A \(\mathcal{V}\) profunctor must be a function satisfying the following constraint, according to the \(\mathcal{V}\) functor definition:
\(Z((x,y),(x',y')) \leq\) \(\mathcal{V}(\phi((x,y)),\phi((x',y')))\)
where \(Z = \mathcal{X}^{op}\times \mathcal{Y}\)
Unpacking the definition of a product \(\mathcal{V}\) category, we obtain
\(\mathcal{X}^{op}(x,x') \otimes \mathcal{Y}(y,y') \leq \mathcal{V}(\phi((x,y)),\phi((x',y')))\)

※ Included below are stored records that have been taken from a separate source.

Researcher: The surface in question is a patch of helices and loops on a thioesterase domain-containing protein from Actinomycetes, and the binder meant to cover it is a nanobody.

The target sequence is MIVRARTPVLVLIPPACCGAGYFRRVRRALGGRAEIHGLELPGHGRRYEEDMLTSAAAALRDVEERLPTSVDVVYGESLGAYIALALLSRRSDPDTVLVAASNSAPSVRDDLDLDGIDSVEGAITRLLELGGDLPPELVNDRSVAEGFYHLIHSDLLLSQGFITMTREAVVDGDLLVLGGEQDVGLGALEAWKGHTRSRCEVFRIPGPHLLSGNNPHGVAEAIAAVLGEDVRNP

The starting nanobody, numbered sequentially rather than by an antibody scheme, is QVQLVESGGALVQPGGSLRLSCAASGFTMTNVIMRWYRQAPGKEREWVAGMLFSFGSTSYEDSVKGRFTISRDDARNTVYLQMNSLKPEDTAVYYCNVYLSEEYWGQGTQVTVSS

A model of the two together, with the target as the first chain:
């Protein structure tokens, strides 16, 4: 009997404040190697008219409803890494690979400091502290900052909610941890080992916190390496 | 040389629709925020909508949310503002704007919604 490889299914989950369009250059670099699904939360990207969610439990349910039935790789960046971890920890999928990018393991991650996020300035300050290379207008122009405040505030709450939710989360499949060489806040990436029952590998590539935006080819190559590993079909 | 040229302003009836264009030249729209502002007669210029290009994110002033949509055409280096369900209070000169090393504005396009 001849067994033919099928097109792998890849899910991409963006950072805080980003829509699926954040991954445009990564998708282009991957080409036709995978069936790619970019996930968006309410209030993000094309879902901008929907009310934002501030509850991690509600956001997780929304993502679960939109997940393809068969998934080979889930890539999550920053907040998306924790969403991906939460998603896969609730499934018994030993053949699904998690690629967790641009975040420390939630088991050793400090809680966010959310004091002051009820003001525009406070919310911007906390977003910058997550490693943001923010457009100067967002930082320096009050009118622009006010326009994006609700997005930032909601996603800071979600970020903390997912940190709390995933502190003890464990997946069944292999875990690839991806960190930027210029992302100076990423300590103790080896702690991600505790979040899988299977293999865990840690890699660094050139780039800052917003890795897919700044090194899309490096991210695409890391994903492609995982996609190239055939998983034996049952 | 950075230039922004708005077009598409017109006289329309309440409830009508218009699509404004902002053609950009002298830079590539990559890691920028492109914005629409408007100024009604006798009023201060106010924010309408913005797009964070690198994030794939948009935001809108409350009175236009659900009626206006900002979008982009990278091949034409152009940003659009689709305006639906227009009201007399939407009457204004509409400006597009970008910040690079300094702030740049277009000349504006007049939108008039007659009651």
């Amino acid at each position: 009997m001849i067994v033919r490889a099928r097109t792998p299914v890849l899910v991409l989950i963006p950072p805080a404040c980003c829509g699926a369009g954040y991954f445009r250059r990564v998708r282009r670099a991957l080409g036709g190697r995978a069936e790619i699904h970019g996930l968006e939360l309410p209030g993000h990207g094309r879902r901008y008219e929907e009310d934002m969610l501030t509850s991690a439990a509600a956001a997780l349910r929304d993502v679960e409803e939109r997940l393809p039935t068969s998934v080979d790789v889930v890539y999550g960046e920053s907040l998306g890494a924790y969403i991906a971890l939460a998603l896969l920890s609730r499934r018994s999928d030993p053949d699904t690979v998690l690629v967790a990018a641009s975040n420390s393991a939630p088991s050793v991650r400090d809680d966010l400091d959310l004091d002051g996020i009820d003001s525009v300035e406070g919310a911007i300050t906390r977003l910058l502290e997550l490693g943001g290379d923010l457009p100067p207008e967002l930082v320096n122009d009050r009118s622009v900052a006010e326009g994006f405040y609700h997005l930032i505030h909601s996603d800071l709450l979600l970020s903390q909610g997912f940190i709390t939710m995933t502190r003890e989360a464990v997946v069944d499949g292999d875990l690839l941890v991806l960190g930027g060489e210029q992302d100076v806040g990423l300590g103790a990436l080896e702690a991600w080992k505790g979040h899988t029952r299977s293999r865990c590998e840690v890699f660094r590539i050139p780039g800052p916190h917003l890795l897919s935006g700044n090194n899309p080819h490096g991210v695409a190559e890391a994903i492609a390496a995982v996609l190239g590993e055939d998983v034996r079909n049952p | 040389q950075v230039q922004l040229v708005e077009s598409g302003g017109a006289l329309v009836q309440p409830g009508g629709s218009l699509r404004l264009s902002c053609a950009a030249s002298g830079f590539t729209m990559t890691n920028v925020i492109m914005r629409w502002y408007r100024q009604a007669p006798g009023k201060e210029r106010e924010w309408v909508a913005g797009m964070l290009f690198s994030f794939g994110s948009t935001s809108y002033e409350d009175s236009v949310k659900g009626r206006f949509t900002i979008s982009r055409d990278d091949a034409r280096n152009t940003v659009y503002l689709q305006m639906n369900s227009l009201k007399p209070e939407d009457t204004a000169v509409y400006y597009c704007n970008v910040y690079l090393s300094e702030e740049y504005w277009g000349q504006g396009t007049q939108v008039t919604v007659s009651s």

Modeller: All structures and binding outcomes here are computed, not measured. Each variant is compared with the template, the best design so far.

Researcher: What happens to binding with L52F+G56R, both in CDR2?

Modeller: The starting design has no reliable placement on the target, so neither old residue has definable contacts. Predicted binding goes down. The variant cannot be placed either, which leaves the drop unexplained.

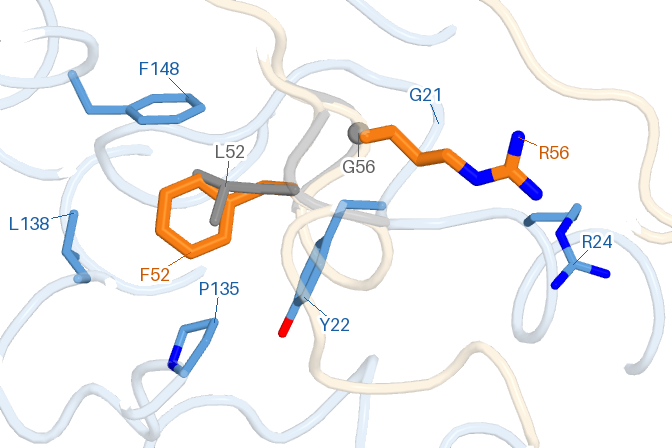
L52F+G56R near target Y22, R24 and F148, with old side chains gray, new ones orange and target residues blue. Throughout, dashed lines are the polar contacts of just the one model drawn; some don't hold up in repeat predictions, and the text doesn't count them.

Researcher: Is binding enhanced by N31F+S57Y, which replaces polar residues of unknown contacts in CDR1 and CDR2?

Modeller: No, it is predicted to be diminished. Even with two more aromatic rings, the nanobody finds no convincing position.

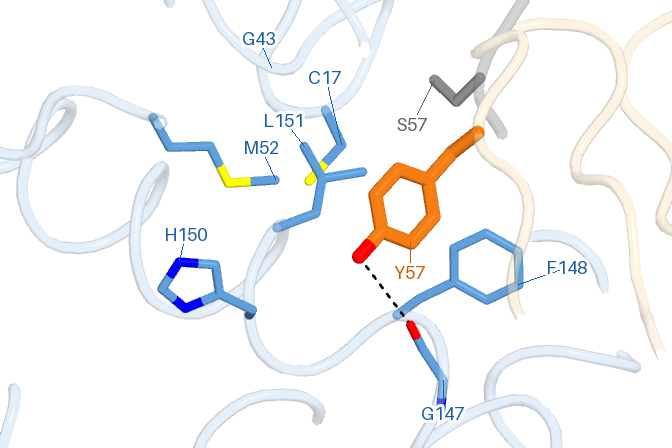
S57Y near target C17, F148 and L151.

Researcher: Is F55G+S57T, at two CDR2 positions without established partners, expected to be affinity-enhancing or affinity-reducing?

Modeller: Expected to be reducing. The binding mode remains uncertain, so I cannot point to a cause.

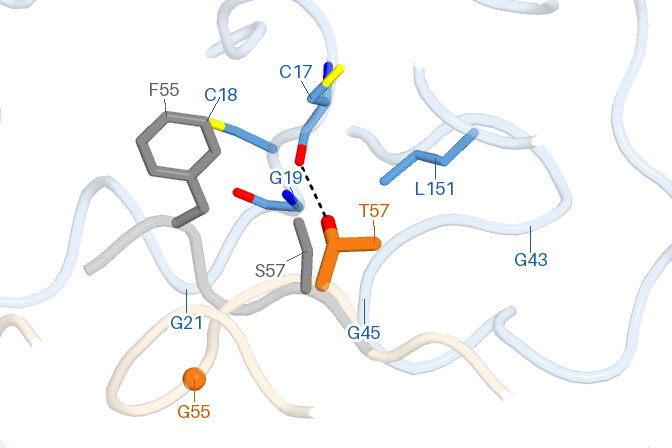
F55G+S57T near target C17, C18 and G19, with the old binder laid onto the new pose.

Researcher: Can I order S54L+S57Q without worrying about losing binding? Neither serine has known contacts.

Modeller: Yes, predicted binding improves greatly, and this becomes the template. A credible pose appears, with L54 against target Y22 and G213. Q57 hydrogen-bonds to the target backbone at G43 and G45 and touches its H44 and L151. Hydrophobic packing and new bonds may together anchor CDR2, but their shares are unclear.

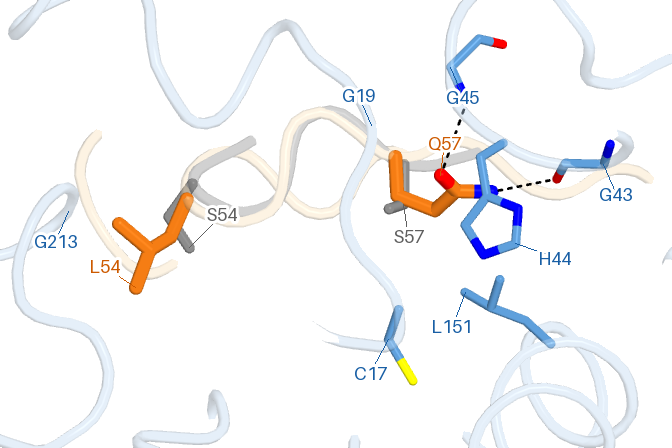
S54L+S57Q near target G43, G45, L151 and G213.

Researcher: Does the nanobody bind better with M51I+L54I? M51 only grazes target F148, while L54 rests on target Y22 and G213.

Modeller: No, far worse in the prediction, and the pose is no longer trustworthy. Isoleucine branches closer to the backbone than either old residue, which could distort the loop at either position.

And applying opposite category definition: \(\mathcal{X}(x',x) \otimes \mathcal{Y}(y,y') \leq \mathcal{V}(\phi((x,y)),\phi((x',y')))\)
Noting the definition of \(\multimap\) for a \(\mathcal{V}\) category enriched in itself:
\(\mathcal{V}(v,w)=v\multimap w\), so now we have: \(\mathcal{X}(x',x) \otimes \mathcal{Y}(y,y') \leq \phi((x,y)) \multimap \phi((x',y'))\)
From the constraint of a hom-element of a symmetric monoidal preorder \(\mathcal{V}\), i.e. \(a \leq (v \multimap w)\) iff \((a \otimes v) \leq w\), we see that the first case pattern matches with:
\(a \mapsto\) \(\mathcal{X}(x',x) \otimes \mathcal{Y}(y,y')\)
\(v \mapsto\) \(\phi((x,y))\)
\(w \mapsto\) \(\phi((x',y'))\)
So using the iff we can rewrite as \((a \otimes v) \leq w\), and use the commutativity of \(\otimes\) to obtain the desired expression.